卫立煌虽因战功卓著而名列“五虎将”之一,但他一非蒋氏同乡,二非黄埔军校学生,蒋氏对他心存间隙,二人并非亲密无间。卫立煌对蒋用人唯亲,凡事以个人私利当先多有不满,而蒋对卫这匹动不动就发脾气,难以驯服的悍马也是一肚子气,二人时不时发生摩擦。早在北伐时二人就产生过矛盾。1925年蒋介石借廖仲恺一案逼走卫的上级许崇智,许的粤军被改编为国民军第一军,卫立煌由旅长降为团长,心生不满,他对许崇智怀有感情,一有机会总想见许,但蒋阻止他俩往来。卫曾对手下亲信说:“如果有兵力在手,非把不讲信义的蒋介石搞垮不可。”1933年10月,蒋介石发动对红军的第五次“围剿”,任命卫立煌为第一纵队指挥官,虽处于最前线,但位居“小委员长”陈诚之下,他甚为恼火,一气之下,回了南京。别人问他原因,他言道:仗打赢了,全是别人的功劳;输了,全是自己的责任。卫也不想把事情闹大,称病住院。探视者络绎不绝,蒋虽有意追究卫的责任,后来也只有不了了之。镇压“福建事变”,卫立煌居功至伟,但事后蒋却把福建省主席一职给了陈仪,省主席一职被视为受蒋重用的标志,顾祝同与卫立煌资历相当,早在1930年顾就当上了江苏省主席,而卫却始终与此无缘,对于蒋始终不信任自己,不予重用,卫心中很沮丧。1941年底,卫去重庆开会,除夕夜蒋介石设家宴款客,请柬送到卫的住处,卫已签名准备赴宴,但倔性子一发作,临时改变主意不去了,只打了个电话告知蒋的秘书,说他要去宋庆龄处赴宴。晚宴原定14人,因卫缺席而变成13人,蒋认为13数不吉利,临时拉了秘书凑数。事后,蒋介石在很多场合谈起此事,说卫立煌狂妄自大,目无领袖,不给他面子。卫知道后也不去道歉。
延安之行
卫立煌有爱国心,对日作战更是坚决。正是在艰苦的抗战中,卫立煌重新认识了共产党、八路军。而其中1938年4月延安之行,成了他思想转变的关键。

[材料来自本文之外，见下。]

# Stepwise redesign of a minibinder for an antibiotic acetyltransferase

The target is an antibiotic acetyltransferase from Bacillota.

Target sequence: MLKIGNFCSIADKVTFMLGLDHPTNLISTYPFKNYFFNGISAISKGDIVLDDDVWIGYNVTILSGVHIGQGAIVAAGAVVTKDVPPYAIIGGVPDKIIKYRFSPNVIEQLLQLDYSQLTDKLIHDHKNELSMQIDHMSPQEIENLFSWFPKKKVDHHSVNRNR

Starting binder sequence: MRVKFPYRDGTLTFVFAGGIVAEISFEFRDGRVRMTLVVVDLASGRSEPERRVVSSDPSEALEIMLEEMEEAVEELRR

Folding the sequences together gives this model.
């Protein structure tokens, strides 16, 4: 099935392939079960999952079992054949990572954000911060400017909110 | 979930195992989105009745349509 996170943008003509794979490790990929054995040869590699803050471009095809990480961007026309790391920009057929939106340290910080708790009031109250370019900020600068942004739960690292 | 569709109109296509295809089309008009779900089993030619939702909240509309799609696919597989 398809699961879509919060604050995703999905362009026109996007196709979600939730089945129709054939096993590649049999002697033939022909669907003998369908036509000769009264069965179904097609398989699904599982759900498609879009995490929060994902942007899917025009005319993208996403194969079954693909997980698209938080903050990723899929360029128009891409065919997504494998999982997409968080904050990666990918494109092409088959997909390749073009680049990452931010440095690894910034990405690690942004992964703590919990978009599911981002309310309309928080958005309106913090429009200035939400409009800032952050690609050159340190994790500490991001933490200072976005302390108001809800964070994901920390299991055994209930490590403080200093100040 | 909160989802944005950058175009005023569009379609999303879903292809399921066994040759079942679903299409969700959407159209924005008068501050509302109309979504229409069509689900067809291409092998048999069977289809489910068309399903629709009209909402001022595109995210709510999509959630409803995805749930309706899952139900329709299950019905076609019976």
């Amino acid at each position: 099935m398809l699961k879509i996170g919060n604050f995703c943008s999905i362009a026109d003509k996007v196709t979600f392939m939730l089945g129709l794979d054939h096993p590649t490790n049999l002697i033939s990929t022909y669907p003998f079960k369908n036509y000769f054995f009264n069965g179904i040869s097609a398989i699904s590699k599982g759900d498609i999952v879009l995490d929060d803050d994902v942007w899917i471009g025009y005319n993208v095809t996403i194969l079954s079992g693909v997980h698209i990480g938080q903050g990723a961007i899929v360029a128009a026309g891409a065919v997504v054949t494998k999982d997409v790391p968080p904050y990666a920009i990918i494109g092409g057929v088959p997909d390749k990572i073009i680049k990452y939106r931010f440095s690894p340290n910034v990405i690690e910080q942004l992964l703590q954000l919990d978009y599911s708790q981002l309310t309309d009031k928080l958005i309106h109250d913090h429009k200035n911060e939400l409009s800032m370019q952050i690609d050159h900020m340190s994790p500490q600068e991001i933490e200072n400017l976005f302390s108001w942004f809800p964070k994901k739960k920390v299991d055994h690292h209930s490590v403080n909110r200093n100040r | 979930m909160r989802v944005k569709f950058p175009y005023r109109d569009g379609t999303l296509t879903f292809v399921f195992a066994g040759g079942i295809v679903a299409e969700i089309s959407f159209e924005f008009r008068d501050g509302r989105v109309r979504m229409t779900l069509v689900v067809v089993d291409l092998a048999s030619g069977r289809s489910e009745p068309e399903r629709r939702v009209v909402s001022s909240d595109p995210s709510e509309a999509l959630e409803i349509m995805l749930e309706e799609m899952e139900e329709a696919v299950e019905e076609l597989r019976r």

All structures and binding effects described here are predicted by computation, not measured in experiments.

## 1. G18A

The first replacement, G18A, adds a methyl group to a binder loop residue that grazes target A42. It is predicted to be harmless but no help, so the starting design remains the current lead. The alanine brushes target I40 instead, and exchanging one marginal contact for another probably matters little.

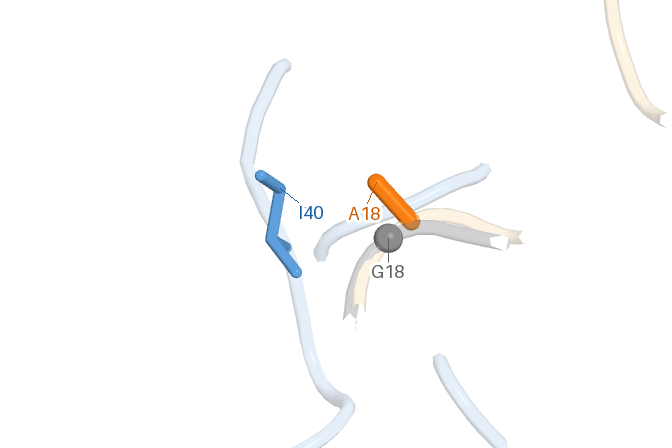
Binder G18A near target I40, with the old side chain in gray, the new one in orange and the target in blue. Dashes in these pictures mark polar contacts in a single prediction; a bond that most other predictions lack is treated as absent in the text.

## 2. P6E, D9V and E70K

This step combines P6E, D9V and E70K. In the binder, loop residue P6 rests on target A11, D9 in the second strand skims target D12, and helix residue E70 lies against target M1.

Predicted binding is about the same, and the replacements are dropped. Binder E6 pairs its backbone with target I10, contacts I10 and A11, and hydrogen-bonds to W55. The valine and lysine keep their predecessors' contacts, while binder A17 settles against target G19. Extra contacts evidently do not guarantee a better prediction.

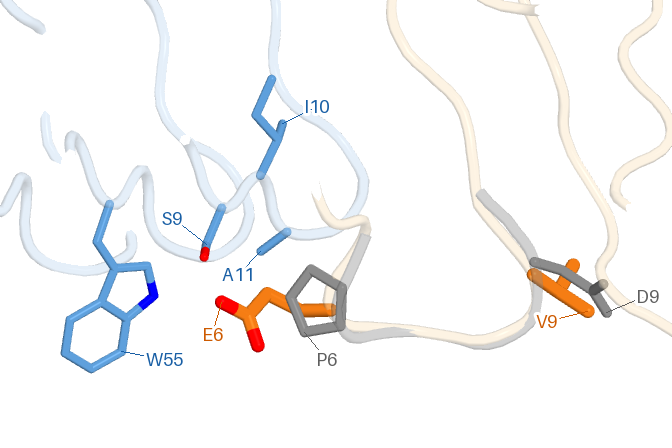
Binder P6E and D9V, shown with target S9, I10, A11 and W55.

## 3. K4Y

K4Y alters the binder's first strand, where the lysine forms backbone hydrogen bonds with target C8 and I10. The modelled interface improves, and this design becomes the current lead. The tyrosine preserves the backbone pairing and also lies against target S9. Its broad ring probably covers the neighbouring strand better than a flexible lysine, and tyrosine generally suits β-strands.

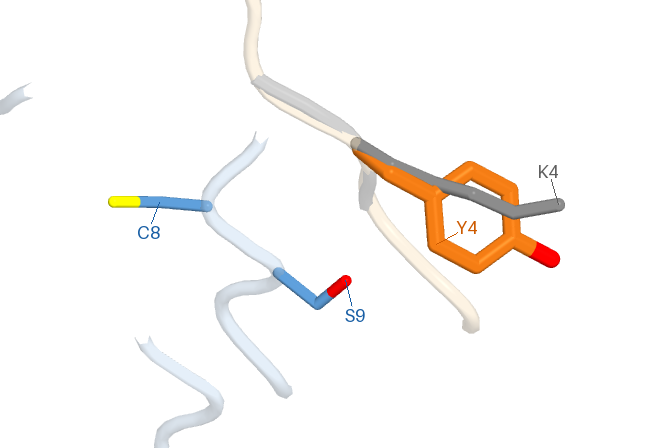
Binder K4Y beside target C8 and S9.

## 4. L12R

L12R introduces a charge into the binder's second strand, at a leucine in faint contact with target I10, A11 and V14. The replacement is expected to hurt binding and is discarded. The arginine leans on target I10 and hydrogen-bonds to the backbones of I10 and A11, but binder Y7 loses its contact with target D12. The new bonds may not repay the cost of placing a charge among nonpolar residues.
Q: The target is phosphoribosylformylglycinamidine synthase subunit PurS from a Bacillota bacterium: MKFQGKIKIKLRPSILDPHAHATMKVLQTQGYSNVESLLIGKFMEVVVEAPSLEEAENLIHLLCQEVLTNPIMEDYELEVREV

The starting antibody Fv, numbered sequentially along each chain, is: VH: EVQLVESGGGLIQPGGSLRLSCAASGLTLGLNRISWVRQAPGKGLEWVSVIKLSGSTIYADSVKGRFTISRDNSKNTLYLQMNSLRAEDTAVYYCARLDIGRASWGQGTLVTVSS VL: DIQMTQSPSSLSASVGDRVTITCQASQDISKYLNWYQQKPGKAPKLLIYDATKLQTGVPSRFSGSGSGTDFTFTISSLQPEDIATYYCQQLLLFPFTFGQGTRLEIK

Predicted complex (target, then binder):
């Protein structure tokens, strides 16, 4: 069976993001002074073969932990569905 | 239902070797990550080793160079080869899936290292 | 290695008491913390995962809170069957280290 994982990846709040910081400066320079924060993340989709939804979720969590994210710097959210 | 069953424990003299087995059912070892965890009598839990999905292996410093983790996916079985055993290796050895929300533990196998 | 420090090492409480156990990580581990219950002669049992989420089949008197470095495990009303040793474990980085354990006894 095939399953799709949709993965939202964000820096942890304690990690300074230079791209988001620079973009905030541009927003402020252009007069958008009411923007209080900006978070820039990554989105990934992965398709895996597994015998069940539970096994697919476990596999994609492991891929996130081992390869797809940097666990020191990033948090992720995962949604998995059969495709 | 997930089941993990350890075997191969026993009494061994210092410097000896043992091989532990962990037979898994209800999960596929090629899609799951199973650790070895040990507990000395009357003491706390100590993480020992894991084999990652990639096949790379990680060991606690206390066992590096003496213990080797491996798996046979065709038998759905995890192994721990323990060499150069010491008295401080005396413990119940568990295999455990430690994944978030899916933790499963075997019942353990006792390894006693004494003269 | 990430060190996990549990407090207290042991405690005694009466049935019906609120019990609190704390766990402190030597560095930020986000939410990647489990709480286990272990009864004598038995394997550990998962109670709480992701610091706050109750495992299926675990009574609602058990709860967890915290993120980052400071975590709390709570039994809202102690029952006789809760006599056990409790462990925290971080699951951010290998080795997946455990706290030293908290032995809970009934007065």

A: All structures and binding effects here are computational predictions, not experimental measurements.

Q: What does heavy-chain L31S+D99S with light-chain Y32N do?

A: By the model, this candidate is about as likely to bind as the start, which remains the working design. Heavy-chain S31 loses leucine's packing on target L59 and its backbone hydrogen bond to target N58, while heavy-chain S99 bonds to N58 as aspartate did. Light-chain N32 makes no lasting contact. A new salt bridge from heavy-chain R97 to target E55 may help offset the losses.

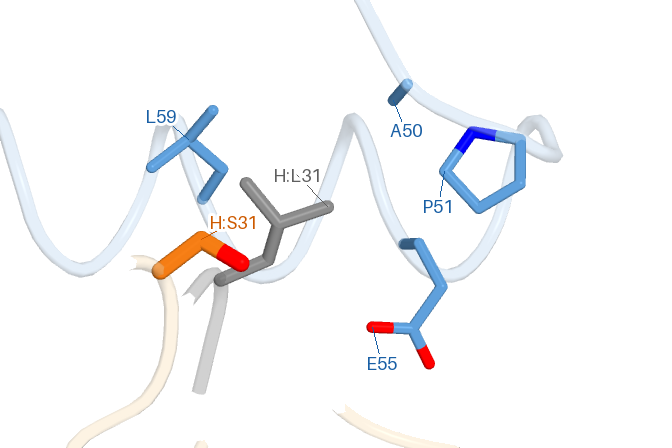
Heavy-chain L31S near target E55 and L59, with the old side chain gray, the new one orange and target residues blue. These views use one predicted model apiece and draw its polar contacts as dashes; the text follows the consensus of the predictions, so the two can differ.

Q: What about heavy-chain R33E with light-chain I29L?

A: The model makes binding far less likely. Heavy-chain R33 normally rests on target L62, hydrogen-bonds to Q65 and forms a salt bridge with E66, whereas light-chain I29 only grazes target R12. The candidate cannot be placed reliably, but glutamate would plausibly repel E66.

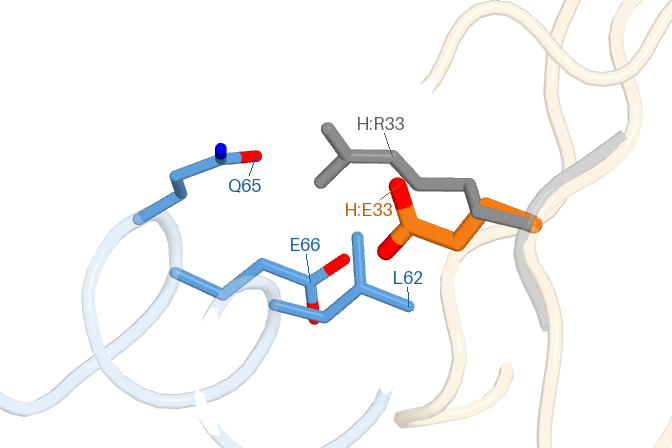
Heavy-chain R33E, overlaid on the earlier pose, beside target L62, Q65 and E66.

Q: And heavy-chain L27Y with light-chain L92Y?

抗战爆发后,蒋介石任命卫立煌为第二战区副司令长官、二战区前敌总指挥,令其率军开赴山西。蒋这样做目的有三:其一,在全国抗战大形势下,派善打硬仗的卫立煌到华北前线抗日,以捞取“领导”全国抗日的名声和地位;其二,卫立煌是反共出了名的,调他进山西,可以监视、钳制、甚至消灭驻山西的八路军,并可与西北胡宗南部队遥相呼应,包围封锁以至进攻陕甘宁边区。蒋认为,以卫立煌的反共历史,他不会同共产党妥协、合作,同时中共也不会信任卫立煌,因而不会有国民党军被中共统战之虑;其三,蒋还想在阎老西的地盘插上一只脚,以图逐步占有山西。这是蒋的主观意图,至于卫本人的思想状况如何,他并不摸底。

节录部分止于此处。